Two new experimental multiple sclerosis medications appear to reduce relapses and deterioration in patients -- but both carry significant side effects that may discourage patients from using them.

MS is marked by the body's immune system attacking the central nervous system, leading to weakness and disability. Though there is no cure, steroids can reduce the duration and severity of symptoms, and seven injectable medications, including ones using beta interferon, have shown success in reducing symptom relapses.

The two new medications, cladribine and fingolimod, both work by targetting different aspects of the biology of T-cells, which are key players in the autoimmune attack. The research found that patients on the medications were about half as likely to suffer relapses as those who took placebo pills or an already commonly medication.

They both come in pill form, which would make them more appealing to patients than current injectable therapies. But the researchers also found both drugs significantly lowered immune defenses. In the case of two patients, they developed herpes infections that proved fatal, including one who died of encephalopathy.

Three studies on the medications appear in this week's issue of the New England Journal of Medicine: one looking at cladribine versus placebo, one studying fingolimod versus placebo, and one comparing fingolimod versus injections of the commonly used medication Avonex, a form of interferon.

In the first study, 1,300 MS patients were given either placebo pills or cladribine, a drug already marketed for blood cancers under the name Leustatin. After two years, patients on the drug were half as likely to suffer relapse as those on the placebo, and were 30 per cent less likely to have worsening disability.

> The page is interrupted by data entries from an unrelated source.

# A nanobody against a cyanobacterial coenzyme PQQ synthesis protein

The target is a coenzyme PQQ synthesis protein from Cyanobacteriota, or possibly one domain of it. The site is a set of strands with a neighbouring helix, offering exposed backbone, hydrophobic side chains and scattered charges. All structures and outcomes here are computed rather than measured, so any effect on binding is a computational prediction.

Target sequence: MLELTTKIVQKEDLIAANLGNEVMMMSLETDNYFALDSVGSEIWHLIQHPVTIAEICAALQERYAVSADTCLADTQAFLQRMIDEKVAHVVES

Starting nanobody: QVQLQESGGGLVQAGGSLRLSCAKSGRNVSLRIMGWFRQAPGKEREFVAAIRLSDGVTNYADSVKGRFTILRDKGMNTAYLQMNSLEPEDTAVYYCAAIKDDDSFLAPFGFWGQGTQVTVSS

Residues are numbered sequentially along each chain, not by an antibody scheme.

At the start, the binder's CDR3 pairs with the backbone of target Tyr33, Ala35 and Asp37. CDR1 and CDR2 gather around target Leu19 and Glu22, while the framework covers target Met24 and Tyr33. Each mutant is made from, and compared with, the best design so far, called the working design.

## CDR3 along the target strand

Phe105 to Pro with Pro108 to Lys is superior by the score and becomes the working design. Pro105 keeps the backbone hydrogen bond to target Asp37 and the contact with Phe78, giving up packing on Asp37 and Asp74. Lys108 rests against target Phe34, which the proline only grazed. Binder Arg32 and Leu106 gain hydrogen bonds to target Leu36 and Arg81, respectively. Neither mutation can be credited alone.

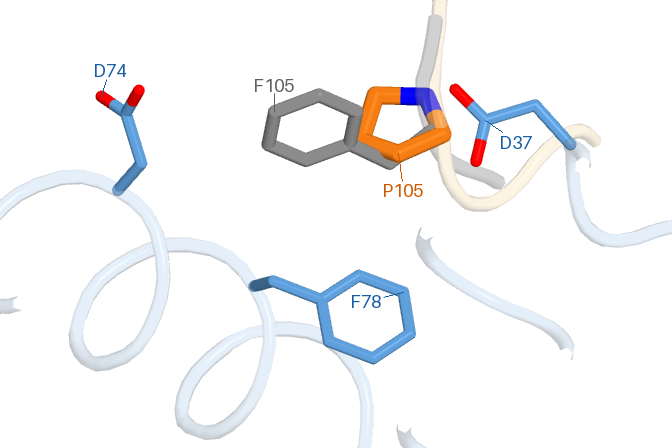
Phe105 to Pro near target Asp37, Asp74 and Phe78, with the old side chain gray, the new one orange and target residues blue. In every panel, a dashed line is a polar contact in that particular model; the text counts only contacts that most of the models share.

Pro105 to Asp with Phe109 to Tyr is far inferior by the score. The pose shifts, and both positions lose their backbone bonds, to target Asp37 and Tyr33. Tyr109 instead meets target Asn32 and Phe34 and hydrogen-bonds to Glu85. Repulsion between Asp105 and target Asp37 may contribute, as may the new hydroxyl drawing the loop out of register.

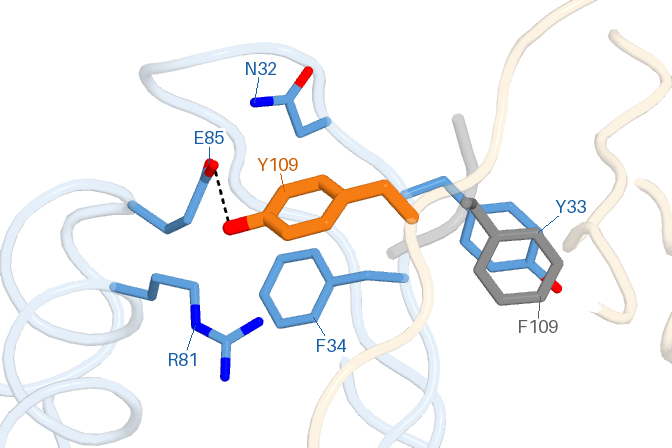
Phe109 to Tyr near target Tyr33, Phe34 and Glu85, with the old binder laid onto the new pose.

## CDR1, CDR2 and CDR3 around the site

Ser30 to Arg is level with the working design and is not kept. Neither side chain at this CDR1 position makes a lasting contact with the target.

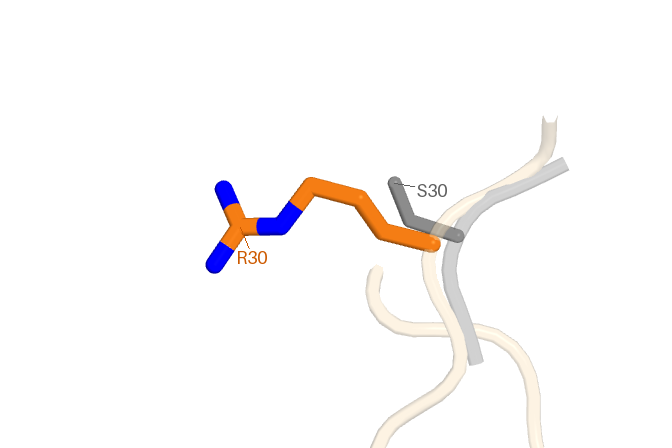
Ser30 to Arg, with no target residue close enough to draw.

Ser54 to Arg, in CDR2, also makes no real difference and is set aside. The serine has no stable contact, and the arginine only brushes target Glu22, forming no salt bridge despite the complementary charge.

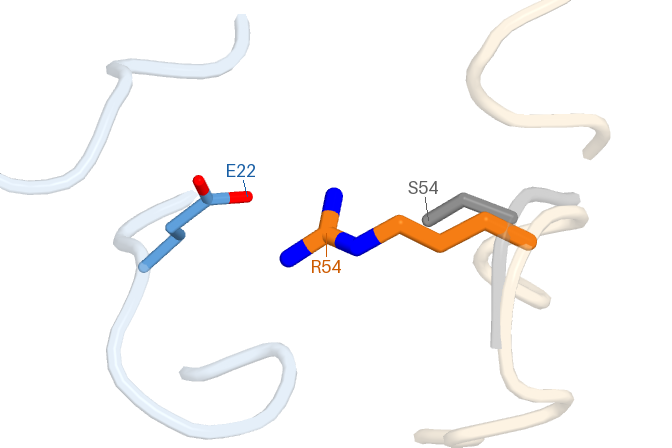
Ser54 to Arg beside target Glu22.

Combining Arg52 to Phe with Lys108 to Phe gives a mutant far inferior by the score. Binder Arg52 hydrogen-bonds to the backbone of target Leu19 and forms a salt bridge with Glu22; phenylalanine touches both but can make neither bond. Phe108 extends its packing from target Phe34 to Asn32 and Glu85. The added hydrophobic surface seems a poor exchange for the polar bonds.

However, 20 to 30 per cent of the cladribine patients developed low counts of infection-fighting white blood cells, compared to just two percent of the others. Twenty cladribine patients suffered herpes infections versus none in the placebo group. Overall, serious problems affected almost per cent of patients taking cladribine

In the second study, about 1,000 patients were given either placebo pills or fingolimod. Only 17 per cent of fingolimod patients had worsening disabilities from MS after three months, compared to 24 per cent in those on the placebo.

Herpes infections were about the same in the fingolimod and placebo groups, but respiratory infections like bronchitis and pneumonia were nearly twice as common in the fingolimod patients.

And in the final study, 1,200 patients tested fingolimod against shots of Avonex for one year. About 20 per cent of patients on the pill had relapses versus 30 per cent on the dummy pills. As well, those taking fingolimod had less brain shrinkage -- a measure of progression of the disease.

But again, the side effects were worrying. Two people on fingolimod died of herpes infections; six had eye swelling and eight developed skin cancers. Overall, five to 10 per cent of patients taking fingolimod developed side effects.

Both medications were tested at two dosage levels. Higher doses worked slightly better for fingolimod, but patients were also more likely to get side effects with higher doses.

All three studies were funded by the pill manufacturers: Novartis is developing fingolimod, and Merck Serono manufactures cladribine.